The stage was magnificent, I have to thank the events organizers we hired for it; they did an exceedingly professional job. The sound system was even more magnificent, donated by people who too would like their generosity to be noted only by heaven. Miraculously, I did not get visited by my perpetual scourge, gout, though I had been drinking nearly every night for the last two weeks while meeting with the musicians and volunteers. (That's a very good excuse!) Many more bands wanted to play, except that some of them had out-of-town gigs that day and we cut off the number of participants at a little past 30. As it was, we had an absolute surfeit of talent. I had worried about the weather some days before because it was always raining in late afternoon; but, lo and behold, God even donated a full moon that night.
I've not seen an event like this where I felt no bad vibes altogether. There was no note, or whisper, or shadow, of discord that night. Everybody was happy.
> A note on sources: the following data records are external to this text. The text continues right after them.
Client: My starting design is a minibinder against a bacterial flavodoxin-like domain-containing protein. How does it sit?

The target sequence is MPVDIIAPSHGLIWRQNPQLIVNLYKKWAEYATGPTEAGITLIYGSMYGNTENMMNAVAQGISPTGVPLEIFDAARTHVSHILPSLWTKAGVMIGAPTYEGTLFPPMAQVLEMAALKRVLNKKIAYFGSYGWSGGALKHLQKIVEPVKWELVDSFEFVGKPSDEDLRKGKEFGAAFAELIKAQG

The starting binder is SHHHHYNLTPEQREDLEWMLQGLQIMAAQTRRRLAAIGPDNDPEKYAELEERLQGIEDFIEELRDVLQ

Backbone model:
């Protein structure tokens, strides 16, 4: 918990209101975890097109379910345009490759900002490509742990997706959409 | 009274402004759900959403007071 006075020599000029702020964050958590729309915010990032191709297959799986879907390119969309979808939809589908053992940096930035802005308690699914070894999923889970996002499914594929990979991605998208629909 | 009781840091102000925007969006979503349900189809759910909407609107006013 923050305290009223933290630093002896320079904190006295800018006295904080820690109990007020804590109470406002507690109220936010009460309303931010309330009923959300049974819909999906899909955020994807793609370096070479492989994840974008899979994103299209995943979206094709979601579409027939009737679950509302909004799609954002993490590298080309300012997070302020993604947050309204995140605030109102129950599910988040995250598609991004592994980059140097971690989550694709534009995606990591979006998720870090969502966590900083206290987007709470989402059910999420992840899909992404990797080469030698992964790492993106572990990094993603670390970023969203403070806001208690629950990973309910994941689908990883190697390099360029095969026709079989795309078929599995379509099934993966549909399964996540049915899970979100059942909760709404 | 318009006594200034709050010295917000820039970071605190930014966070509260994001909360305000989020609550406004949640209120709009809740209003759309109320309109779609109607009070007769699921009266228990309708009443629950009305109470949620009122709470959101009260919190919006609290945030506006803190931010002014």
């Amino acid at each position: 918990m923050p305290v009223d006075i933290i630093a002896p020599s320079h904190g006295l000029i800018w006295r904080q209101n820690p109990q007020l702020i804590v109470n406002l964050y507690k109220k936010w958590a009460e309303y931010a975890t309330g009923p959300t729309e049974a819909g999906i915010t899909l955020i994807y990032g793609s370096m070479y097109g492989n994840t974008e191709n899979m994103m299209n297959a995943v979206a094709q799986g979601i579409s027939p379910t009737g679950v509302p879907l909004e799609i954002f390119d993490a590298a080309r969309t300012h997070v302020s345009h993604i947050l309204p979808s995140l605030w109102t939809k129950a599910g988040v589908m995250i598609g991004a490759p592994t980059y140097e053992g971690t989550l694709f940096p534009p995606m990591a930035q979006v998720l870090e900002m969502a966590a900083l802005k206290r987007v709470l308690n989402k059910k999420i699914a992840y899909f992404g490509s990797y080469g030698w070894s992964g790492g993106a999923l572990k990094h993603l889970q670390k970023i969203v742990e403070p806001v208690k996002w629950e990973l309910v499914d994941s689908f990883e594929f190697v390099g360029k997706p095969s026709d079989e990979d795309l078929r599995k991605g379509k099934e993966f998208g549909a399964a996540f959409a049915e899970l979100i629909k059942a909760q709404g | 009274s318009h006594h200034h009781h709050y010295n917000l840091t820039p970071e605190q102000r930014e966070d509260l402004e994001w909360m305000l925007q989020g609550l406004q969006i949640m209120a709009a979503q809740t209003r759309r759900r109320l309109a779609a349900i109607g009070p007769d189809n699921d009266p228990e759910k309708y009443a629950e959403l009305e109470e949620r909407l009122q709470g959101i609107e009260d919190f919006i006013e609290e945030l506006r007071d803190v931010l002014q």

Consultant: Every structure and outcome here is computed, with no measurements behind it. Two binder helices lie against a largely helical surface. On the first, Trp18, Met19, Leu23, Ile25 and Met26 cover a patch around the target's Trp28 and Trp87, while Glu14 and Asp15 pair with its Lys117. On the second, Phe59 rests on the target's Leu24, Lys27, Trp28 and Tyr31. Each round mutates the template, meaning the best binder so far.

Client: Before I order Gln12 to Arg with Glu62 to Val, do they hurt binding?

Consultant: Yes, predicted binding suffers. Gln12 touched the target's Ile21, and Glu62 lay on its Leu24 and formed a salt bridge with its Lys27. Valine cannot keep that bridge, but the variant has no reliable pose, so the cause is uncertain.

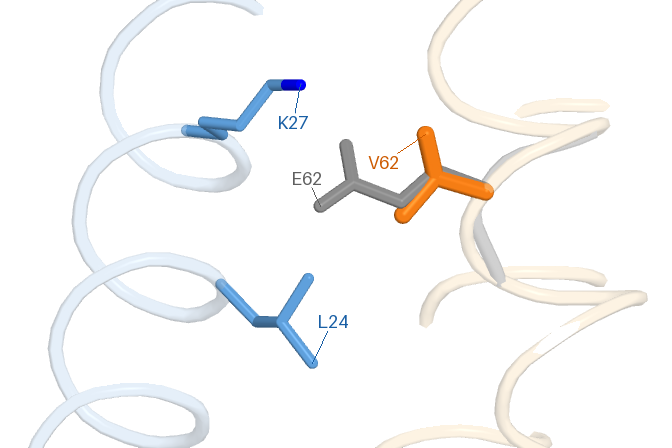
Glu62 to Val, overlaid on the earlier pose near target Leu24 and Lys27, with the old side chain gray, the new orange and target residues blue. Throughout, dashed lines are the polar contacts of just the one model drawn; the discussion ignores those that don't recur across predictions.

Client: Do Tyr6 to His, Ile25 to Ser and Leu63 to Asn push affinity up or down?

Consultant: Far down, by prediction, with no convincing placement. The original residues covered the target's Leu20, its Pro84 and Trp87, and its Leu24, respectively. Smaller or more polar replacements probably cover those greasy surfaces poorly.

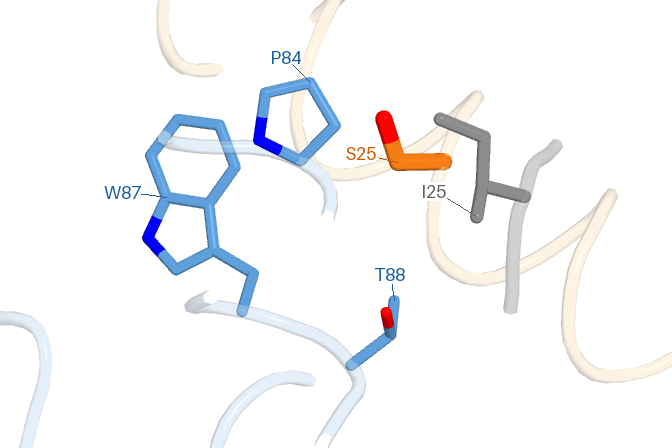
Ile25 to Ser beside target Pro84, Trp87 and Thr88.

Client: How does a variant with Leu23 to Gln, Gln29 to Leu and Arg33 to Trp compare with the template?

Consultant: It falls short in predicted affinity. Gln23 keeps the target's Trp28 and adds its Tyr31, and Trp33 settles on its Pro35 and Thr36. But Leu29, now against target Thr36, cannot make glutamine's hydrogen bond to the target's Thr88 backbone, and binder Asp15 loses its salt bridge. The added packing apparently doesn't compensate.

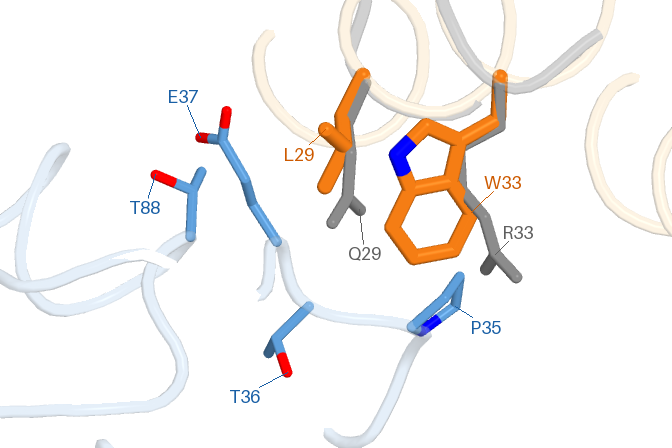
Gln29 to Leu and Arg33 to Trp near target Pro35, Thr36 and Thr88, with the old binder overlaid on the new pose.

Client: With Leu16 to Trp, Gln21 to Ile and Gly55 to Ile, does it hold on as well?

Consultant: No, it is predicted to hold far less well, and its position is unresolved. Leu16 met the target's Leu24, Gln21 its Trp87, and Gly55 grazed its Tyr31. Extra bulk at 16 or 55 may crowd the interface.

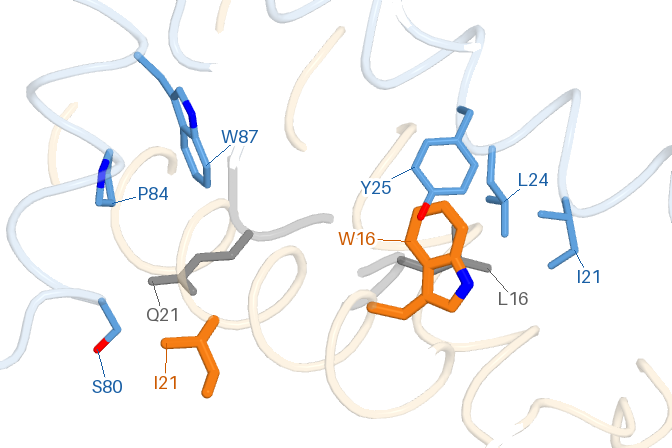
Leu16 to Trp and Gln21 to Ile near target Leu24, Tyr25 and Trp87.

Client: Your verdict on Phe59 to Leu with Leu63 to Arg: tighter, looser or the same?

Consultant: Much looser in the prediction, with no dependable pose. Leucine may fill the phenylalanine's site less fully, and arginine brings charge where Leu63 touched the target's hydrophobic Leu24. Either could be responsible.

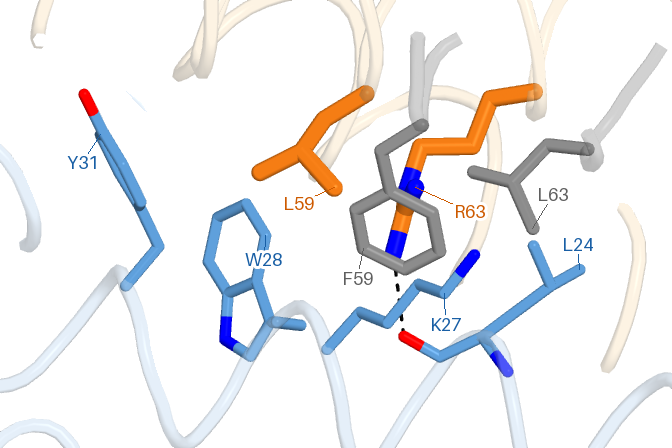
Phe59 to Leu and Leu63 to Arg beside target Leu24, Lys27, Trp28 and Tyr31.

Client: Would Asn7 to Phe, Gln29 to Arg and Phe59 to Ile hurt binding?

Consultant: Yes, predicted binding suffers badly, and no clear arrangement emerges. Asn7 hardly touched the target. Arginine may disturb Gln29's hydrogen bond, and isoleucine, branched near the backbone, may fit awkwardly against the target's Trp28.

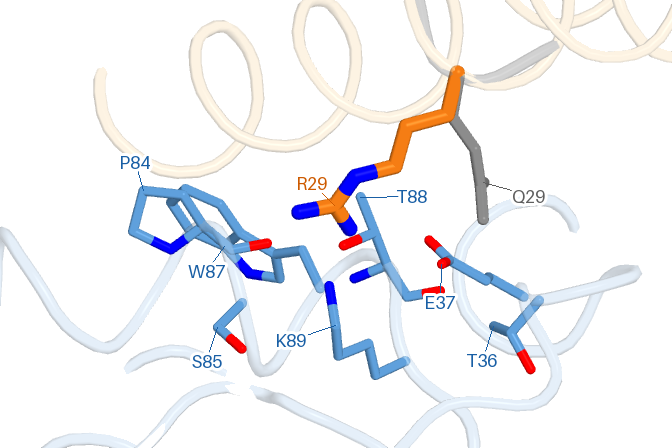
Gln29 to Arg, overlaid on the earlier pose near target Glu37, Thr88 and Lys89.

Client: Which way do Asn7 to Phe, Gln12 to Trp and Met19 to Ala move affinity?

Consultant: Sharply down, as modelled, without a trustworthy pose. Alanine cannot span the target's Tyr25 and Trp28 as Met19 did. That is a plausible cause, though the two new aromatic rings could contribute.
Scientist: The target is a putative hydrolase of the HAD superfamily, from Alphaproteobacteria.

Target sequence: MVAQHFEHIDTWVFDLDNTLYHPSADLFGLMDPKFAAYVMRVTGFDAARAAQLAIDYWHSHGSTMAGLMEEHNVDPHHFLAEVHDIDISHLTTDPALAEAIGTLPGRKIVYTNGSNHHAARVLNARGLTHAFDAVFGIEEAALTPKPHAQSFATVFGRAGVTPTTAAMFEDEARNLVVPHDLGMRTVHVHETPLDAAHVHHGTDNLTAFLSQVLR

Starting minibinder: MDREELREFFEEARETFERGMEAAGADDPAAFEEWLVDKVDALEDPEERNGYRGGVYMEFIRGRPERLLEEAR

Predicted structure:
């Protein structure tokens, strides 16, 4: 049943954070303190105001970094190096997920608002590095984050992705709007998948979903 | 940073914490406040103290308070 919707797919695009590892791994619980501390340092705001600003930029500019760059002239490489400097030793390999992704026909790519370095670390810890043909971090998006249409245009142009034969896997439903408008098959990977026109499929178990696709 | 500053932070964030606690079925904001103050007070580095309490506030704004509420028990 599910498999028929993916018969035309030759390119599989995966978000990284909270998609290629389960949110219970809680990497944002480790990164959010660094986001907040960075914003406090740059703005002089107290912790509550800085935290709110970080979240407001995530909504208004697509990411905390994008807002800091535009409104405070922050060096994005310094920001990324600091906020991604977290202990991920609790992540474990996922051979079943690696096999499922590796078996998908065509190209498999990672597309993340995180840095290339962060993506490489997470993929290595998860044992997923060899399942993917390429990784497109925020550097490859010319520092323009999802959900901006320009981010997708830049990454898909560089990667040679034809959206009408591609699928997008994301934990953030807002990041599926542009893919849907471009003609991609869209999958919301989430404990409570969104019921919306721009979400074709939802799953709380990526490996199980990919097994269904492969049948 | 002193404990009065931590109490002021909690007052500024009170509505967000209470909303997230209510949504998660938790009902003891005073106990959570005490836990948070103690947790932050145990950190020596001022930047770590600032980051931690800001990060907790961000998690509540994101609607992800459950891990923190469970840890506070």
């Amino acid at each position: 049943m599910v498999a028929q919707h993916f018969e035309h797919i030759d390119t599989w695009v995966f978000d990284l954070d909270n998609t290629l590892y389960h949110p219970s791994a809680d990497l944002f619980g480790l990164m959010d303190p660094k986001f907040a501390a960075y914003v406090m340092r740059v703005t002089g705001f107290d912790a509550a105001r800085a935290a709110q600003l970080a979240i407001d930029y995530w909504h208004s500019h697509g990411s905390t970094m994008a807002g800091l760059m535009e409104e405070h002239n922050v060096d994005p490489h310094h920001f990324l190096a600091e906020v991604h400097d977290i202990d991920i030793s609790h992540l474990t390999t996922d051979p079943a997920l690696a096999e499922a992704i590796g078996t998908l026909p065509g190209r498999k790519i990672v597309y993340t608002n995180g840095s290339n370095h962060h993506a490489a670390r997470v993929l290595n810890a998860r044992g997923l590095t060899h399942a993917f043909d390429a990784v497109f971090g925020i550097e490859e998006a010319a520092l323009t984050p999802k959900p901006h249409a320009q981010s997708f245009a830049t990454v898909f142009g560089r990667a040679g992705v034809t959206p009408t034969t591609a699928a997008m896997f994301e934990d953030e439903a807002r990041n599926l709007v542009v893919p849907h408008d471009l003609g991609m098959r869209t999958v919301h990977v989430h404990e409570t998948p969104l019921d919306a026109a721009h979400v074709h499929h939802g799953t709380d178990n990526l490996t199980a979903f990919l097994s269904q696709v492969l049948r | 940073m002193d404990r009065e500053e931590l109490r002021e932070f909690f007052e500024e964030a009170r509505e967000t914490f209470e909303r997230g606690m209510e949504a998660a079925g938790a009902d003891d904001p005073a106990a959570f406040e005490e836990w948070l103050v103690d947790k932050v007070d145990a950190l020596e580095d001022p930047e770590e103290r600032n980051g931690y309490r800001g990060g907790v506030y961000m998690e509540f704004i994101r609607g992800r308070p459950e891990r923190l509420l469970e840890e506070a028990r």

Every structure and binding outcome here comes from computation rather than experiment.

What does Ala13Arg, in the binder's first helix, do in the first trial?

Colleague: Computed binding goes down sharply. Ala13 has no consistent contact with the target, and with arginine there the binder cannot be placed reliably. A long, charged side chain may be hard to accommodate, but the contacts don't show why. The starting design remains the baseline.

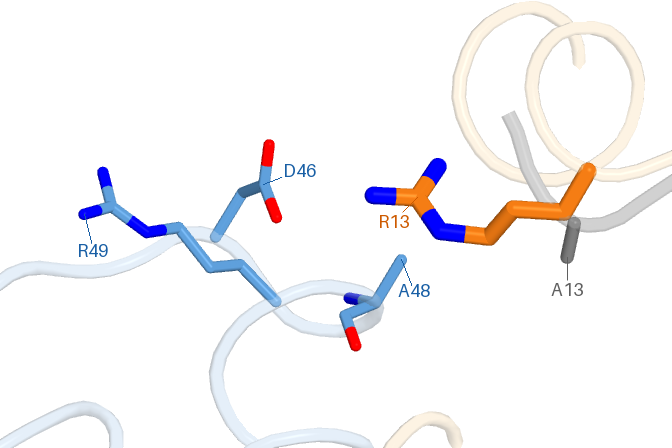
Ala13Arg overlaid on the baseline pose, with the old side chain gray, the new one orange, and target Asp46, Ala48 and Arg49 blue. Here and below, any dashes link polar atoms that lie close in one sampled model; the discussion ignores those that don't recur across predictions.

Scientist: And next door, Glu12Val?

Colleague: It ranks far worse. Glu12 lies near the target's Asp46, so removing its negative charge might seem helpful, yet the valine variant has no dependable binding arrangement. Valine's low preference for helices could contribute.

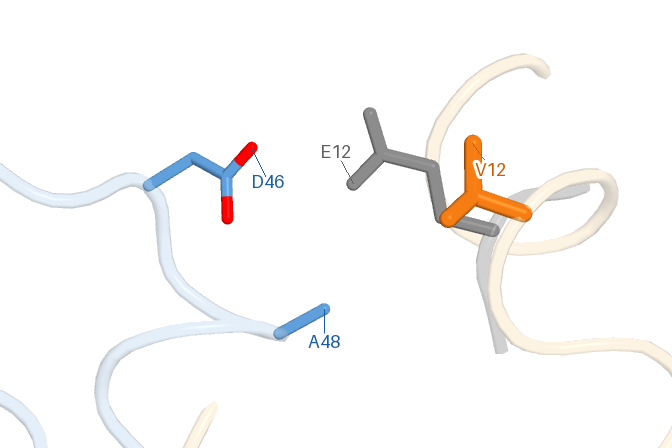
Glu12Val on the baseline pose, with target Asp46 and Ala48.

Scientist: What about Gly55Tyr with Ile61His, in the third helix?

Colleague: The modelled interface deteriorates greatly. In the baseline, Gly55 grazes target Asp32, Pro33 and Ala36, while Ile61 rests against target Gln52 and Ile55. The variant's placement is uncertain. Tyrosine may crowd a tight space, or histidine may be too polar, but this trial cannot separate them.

The musicians were happy, the organizers were happy, the contributors were happy, the crowd was happy, the UP police and bouncers were happy, even God was happy-or so He had it writ in people's faces. Only the person who claims God put her in Malacañang for a purpose was unhappy.
It was enough to make you believe in Providence or in that line from the movie "Field of Dreams": If you build it, they will come. You have a dream, build it.
They will come-in more ways than one.